The thick sheet can be bended, along those creased folds, with ultimately 2 separate but symmetric shapes.
Meanwhile, as this picture shows, you could be holding the left side section, while pushing with the right hand.

[RJSV]

   As this next picture shows, the actual shape includes a box shape, as the middle piece; meanwhile each of the two outside pieces are doubled.
The effect is very nearly the same, as just described, until you attempt to 'hold' one of the pairs, as a set.   Thanks means pitching things in adjacent pairs...but that can slide, freely relative to each other
As a plus, this sliding between the pairs is, mechanically like a gear-box in that it amplifies the input arc, into the output linear activator.
   The whole thing will store 1 bit worth of state.

[RJSV]

    A bit of a closer photo shows the small over lap or displacement between the card paper material.   That will reverse to other card, for the bit 'set' state.

[RJSV]

   A bit of detail, on how the folding actions get a 5 X mechanical advantage.

   I'm considering a CCW (Counter clockwise) folding as when the center box structure folds, to the left from a top view overhead.

[RJSV]

   Next, is shown the positioning with everything brought to maximum travel, (or some climax).
Like I've said; the fold lines have been creased so things almost go 'pancake flat'.
It's full CCW, and you can see the 'pancake' effect; where the walls of the box are offset, by the amount of the small walls.

[RJSV]

For the alternate 'folding' state, (please see picture), that's a CW or clock-wise folded object.
   Mechanical advantage is from activating or pushing an arc about 6 inches, meanwhile the sliding output moves about 3/8 inch, correspondingly.
That's about 16 to 1.

[RJSV]

Imagine now yourself standing, and gently rubbing hands together.   It's the act of withdrawal, or pulling a hand inward, that's the power-move.   With the paper card model discussion, there is a pairing of two flaps, still allowing sliding.
When the card model INPUT is active, there is a section, or strip that is 'folded' over a point, but also that blunt 'point' moves, so the thing is put into tension, causing withdrawal from the play field.
   So, I'm not certain if the 'mechanical advantage' is due to the length of the short wall, (of interior box shape).

[RJSV]

   GOT MY BOOK  !!!
   Hello:
   My (Amazon delivered) Engineering Textbook, written by Bingim Young University Prof.
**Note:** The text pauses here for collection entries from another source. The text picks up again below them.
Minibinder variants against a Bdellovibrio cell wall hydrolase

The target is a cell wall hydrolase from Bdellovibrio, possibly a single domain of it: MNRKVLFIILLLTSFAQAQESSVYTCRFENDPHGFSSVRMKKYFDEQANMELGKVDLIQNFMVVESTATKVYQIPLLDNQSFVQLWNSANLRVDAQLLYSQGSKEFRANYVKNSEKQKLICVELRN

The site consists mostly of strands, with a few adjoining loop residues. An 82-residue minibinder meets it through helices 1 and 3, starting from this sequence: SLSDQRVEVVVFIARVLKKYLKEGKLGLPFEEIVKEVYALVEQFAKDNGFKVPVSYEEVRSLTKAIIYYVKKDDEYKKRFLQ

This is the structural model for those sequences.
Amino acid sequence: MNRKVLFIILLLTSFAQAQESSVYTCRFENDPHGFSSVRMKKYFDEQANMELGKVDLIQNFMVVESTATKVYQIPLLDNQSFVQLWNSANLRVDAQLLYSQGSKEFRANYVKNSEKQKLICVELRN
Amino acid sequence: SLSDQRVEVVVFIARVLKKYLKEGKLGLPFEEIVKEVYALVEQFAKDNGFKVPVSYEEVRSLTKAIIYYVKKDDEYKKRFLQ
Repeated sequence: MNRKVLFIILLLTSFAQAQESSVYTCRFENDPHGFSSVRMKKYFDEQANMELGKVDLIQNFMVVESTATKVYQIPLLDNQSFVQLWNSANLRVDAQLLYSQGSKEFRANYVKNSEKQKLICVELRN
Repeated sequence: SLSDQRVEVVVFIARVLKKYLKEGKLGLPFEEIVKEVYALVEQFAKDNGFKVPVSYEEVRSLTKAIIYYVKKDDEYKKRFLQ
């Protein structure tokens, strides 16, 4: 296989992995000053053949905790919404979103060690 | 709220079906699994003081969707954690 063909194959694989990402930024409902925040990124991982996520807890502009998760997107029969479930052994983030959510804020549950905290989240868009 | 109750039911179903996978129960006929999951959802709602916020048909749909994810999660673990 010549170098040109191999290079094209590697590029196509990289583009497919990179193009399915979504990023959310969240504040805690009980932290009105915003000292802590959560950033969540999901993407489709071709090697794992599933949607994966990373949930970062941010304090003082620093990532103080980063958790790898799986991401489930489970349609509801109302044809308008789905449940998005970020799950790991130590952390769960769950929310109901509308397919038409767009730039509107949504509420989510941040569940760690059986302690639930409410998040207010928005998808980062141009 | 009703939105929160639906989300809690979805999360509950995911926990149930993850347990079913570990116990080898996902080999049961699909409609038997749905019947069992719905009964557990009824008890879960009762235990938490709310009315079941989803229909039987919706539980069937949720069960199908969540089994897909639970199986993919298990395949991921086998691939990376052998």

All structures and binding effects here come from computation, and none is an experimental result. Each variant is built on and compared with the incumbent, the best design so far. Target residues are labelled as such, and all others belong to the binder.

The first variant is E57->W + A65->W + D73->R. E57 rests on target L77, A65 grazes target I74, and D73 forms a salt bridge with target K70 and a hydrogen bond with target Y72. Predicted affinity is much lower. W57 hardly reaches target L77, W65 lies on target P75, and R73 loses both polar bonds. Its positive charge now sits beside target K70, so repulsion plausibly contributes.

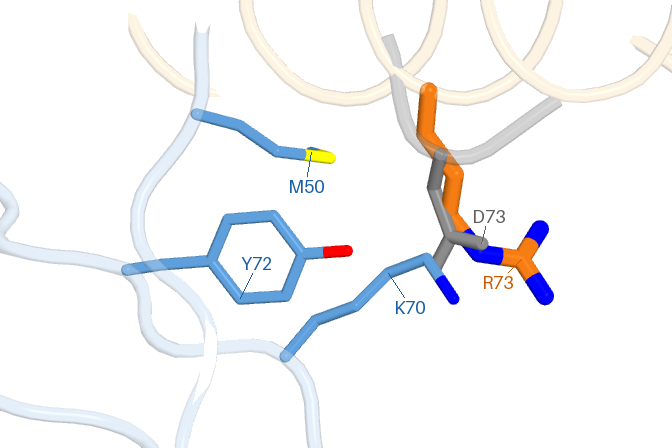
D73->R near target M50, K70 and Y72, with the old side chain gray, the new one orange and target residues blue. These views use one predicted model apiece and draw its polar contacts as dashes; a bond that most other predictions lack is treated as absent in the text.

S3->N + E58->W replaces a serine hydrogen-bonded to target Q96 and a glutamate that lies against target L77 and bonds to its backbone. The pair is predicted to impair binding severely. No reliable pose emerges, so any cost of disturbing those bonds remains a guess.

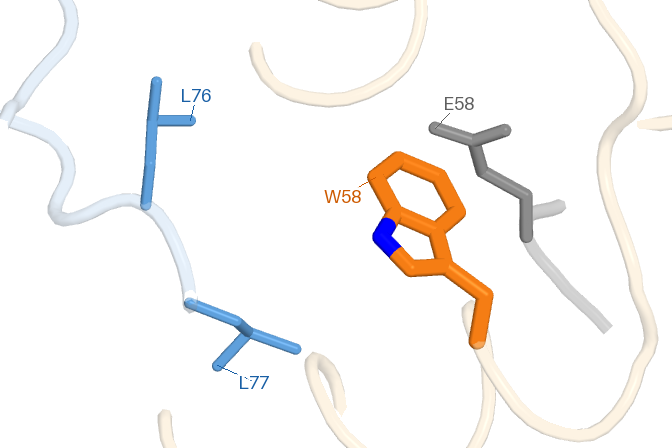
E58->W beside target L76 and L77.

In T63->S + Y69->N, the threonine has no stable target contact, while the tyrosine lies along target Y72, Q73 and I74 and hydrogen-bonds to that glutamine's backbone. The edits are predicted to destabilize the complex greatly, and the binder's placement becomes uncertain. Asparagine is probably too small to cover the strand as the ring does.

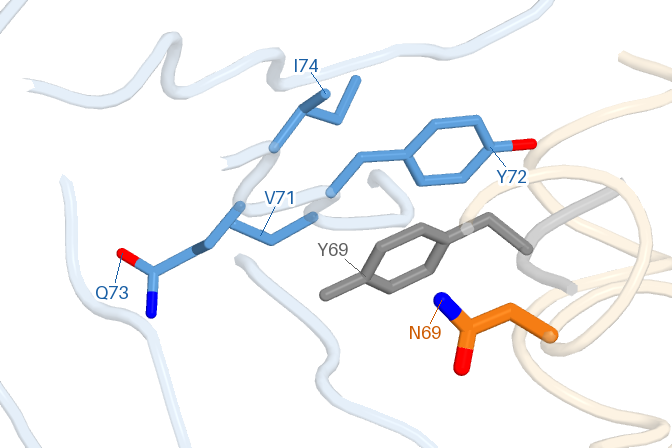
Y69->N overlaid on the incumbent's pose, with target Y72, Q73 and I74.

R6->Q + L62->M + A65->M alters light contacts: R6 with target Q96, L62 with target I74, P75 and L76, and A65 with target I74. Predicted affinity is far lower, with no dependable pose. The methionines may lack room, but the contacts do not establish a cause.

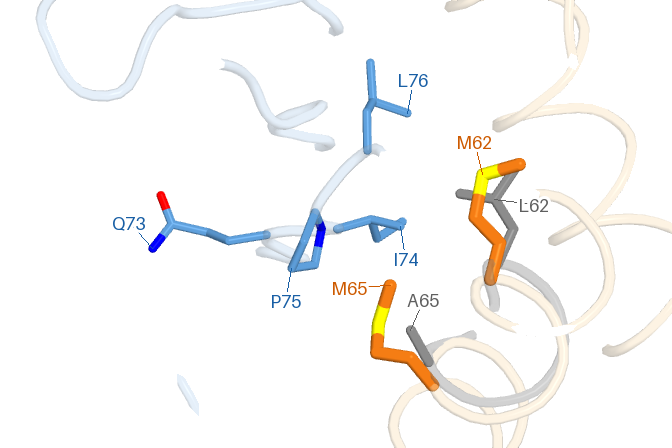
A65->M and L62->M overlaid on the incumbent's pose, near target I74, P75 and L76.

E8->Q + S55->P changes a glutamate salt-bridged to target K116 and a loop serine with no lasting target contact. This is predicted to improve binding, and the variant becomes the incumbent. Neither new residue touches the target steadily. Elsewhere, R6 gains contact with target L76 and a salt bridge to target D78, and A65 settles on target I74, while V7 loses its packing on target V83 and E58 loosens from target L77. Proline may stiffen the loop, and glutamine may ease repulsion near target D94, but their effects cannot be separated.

Larry Howell is chock full of mathematics.

   Besides the obvious, helping myself in dealing with 'flexible' mechanisms, (like digital gates and transmission lines operating mechanically),
where I've contemplated a couple of historical trendy technology.   The particle or light 'beam' weapons (1985'ish) and the whole nanotech labled things (1995'ish) as examples.
I think some efforts around the special tech innovations occur quietly, as academia and industry maybe have less interest in sensationalism.
   One related product comes to mind; that is those single-piece plastic lids and bottle closures that closely reflect the discussion in that textbook.   So now I'm wondering at what point did that single example get introduced, present now in various retail candy containers we see on the shelves, as truly improved?

   As a short review, the Mechanical Engineering Textbook;
   Goes into matrix math, and Modulus of Elasticity.
   Solving simultaneous equations and advanced algebra manipulations, as part of the mechanics and physics analysis.
   Navigating between Sines /Cosines / Tangents and imaginary numbers.
   Concepts of virtual displacements and virtual work.

   Appendix containing data on various properties of materials and geometries of fabrication.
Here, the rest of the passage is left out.